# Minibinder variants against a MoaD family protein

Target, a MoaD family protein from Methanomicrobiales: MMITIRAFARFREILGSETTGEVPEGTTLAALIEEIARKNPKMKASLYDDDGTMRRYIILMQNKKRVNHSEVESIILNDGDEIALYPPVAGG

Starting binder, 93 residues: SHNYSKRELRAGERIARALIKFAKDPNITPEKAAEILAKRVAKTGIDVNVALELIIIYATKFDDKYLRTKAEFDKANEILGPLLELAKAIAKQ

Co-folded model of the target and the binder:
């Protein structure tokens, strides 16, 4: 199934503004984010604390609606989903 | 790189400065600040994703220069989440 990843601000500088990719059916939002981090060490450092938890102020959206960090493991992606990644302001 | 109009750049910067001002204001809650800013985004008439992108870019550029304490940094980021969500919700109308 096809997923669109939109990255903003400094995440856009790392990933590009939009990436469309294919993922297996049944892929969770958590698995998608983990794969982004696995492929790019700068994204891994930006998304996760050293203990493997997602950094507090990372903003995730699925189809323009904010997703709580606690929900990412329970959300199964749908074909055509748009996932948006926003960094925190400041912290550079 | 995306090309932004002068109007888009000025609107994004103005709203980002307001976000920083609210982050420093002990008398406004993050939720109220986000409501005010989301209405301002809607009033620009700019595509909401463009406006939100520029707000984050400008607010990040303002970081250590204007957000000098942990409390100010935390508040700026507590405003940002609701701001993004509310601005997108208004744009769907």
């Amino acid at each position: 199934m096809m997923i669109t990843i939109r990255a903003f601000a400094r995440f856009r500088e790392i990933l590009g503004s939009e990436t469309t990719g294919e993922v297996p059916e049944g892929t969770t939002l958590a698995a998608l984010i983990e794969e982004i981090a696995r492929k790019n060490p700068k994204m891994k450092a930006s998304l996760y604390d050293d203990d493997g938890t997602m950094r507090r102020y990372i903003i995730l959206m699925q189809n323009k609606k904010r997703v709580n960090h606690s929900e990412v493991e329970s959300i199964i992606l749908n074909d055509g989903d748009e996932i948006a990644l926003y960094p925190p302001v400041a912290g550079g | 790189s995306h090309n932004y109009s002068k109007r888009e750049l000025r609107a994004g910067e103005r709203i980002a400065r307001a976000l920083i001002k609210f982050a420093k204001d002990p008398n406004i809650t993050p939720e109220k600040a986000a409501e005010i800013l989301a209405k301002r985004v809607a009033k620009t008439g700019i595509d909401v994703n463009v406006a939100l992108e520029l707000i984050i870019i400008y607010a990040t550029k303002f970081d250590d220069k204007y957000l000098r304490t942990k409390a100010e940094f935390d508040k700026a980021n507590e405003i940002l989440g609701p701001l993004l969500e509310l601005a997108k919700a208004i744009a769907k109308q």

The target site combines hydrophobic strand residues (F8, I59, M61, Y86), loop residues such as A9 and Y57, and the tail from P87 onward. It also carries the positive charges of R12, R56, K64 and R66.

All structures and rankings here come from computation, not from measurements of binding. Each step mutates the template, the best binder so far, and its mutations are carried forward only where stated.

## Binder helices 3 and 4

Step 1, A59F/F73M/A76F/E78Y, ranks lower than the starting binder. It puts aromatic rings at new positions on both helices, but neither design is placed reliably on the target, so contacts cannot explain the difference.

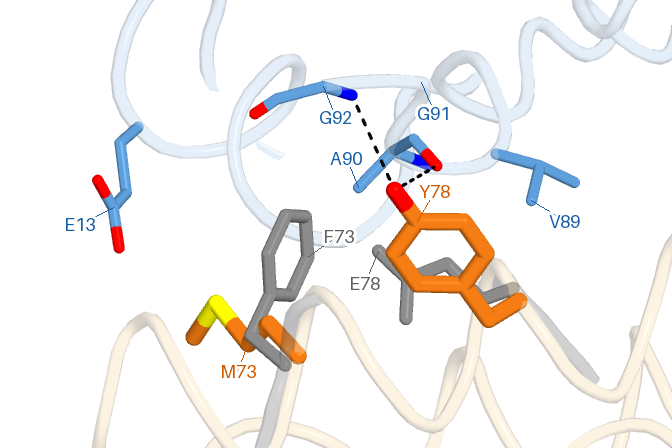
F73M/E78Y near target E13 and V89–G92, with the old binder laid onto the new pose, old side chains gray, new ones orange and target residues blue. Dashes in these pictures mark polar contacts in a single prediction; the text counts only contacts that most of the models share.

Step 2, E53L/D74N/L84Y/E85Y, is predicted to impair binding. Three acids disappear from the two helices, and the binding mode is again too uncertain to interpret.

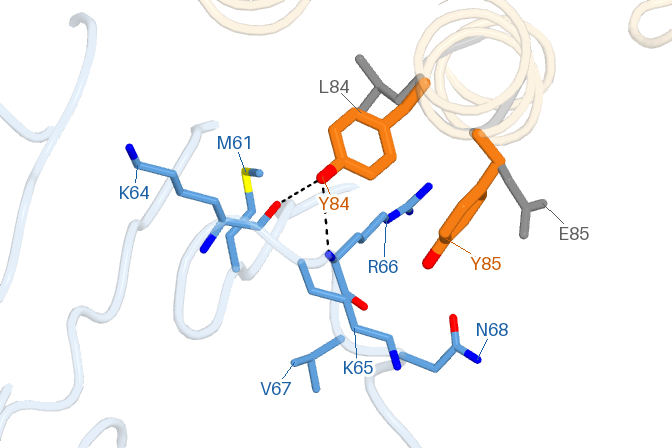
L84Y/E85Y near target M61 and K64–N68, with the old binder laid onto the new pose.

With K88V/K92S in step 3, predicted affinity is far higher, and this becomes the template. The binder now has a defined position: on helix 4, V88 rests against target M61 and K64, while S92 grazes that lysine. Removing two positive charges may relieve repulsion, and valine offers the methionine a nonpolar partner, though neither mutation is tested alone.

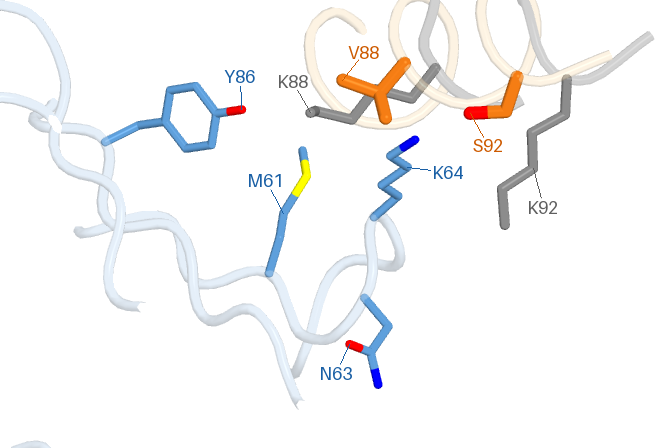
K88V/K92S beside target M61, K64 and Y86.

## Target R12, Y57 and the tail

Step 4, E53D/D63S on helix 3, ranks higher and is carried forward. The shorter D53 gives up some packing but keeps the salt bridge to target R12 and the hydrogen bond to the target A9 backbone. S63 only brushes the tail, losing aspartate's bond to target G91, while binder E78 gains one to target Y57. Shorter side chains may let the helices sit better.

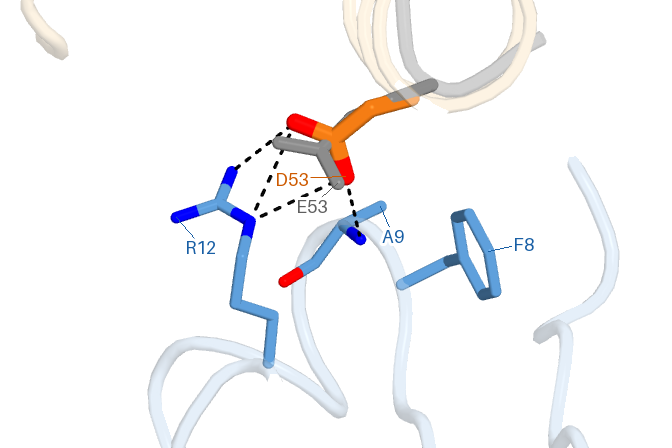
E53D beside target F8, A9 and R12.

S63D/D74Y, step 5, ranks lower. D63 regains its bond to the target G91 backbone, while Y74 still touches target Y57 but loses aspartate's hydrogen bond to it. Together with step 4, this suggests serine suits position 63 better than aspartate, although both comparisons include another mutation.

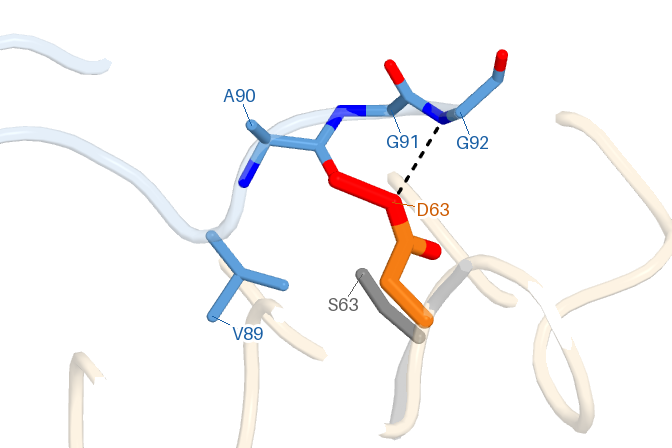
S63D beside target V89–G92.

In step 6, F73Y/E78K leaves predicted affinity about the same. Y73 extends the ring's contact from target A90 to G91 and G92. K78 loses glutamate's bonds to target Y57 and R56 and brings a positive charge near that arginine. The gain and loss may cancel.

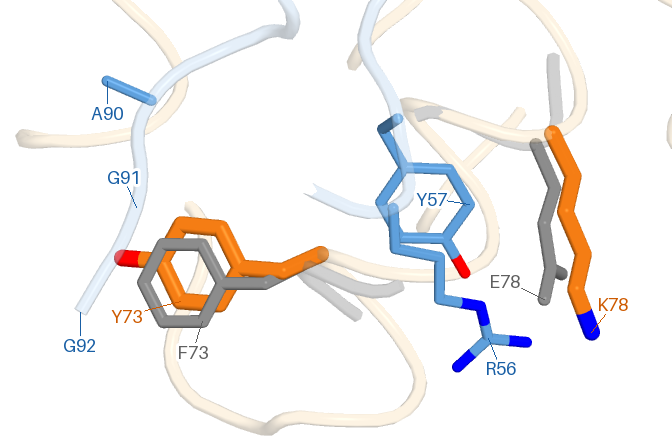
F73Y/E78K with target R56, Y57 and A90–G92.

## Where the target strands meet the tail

==========

Only the lines above that hold "family" are wanted. Show every one of them.

# Minibinder variants against a MoaD family protein
Target, a MoaD family protein from Methanomicrobiales: MMITIRAFARFREILGSETTGEVPEGTTLAALIEEIARKNPKMKASLYDDDGTMRRYIILMQNKKRVNHSEVESIILNDGDEIALYPPVAGG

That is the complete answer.